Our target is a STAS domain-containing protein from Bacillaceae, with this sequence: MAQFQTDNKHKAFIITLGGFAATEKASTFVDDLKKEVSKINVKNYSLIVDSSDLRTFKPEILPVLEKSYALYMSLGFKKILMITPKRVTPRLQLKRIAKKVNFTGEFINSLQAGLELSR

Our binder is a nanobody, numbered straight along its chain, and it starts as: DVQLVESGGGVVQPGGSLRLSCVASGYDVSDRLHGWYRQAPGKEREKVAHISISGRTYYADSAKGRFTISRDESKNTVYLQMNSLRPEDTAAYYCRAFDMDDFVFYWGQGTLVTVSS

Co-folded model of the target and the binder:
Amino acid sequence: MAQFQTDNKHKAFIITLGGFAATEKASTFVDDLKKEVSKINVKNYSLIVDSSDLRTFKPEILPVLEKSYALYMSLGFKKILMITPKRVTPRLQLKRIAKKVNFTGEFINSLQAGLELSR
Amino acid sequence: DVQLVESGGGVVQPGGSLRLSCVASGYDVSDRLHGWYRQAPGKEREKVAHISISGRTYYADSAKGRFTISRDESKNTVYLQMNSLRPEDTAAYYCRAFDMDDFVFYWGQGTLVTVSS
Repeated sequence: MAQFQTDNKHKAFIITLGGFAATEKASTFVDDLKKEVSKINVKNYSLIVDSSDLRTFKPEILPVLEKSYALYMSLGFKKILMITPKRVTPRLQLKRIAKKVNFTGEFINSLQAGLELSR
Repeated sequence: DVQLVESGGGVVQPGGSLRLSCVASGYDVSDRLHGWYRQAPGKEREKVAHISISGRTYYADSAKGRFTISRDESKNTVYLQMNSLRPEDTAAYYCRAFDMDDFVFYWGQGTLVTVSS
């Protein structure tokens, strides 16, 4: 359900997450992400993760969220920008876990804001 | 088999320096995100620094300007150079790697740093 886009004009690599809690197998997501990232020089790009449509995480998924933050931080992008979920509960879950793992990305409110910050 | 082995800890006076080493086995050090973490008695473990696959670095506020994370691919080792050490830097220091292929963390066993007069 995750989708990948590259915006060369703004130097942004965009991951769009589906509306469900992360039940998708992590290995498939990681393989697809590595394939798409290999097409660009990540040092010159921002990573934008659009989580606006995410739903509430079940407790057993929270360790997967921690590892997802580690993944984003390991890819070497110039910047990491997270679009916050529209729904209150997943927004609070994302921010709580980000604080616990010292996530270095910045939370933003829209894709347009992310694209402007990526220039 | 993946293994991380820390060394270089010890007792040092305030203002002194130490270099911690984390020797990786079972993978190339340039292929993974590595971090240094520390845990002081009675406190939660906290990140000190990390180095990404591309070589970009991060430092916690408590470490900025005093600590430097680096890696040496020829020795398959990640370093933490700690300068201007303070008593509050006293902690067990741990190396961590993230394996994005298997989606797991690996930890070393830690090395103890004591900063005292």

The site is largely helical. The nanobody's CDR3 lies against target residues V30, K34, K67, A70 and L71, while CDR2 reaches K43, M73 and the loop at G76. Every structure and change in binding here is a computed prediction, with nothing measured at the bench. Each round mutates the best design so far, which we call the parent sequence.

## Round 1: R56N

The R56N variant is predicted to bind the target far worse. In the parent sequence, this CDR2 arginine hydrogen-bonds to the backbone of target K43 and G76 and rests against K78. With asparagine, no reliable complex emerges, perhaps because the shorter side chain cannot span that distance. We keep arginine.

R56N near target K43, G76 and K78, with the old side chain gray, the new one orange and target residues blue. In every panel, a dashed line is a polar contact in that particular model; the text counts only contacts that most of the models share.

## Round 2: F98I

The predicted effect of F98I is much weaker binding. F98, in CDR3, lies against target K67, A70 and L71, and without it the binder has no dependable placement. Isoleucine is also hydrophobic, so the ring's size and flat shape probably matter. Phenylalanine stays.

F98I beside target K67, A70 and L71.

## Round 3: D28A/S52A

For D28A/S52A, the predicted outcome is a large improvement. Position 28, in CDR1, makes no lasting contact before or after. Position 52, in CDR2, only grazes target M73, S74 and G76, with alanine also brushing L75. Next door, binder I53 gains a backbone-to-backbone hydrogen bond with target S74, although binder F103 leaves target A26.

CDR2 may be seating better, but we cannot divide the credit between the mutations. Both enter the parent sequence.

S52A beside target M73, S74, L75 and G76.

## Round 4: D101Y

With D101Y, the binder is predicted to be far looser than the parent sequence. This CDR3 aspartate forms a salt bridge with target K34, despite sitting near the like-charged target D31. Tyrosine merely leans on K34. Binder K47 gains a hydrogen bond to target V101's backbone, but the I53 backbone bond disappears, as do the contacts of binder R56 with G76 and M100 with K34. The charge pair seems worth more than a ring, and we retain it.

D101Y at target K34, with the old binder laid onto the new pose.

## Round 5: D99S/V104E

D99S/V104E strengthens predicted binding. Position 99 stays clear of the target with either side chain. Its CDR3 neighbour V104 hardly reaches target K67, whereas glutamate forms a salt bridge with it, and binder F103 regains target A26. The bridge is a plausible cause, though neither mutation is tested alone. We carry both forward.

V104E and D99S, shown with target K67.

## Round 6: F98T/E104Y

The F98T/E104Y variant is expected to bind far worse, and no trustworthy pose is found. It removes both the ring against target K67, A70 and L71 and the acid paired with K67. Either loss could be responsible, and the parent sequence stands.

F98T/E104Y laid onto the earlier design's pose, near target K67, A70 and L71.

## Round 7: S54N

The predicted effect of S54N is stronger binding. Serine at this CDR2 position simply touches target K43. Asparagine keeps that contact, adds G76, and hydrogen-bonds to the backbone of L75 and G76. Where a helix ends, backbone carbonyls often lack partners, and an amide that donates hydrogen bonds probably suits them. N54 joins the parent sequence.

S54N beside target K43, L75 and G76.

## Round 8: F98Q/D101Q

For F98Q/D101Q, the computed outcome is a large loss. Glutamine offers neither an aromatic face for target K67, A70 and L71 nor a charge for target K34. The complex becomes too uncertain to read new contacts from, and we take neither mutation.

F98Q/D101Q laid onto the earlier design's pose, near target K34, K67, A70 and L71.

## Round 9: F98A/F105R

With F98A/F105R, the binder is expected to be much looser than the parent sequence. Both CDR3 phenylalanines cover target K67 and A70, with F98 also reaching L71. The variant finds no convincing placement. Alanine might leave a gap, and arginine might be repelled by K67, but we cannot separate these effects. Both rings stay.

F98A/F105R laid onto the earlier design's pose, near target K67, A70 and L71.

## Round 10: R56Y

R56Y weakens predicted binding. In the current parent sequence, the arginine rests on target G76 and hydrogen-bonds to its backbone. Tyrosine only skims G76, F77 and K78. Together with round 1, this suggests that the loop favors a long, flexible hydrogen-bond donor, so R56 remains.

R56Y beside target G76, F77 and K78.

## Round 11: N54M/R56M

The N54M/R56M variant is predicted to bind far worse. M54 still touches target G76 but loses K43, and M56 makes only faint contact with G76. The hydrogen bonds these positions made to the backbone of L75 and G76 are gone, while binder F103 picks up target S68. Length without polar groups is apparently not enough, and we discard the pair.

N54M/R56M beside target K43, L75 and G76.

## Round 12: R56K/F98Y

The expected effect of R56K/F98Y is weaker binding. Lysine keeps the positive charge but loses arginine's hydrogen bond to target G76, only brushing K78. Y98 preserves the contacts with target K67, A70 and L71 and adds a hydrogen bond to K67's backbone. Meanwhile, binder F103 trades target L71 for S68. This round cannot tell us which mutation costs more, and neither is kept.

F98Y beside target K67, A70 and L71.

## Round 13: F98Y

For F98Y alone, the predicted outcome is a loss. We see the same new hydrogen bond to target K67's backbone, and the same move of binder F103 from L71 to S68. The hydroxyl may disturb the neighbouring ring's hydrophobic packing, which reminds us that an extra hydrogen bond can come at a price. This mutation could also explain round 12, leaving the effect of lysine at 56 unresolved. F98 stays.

What the exercise asks → Count the lines of the material that include the word "DVQLVESGGGVVQPGGSLRLSCVASGYDVSDRLHGWYRQAPGKEREKVAHISISGRTYYADSAKGRFTISRDESKNTVYLQMNSLRPEDTAAYYCRAFDMDDFVFYWGQGTLVTVSS", then report only the total.

Answer section → 3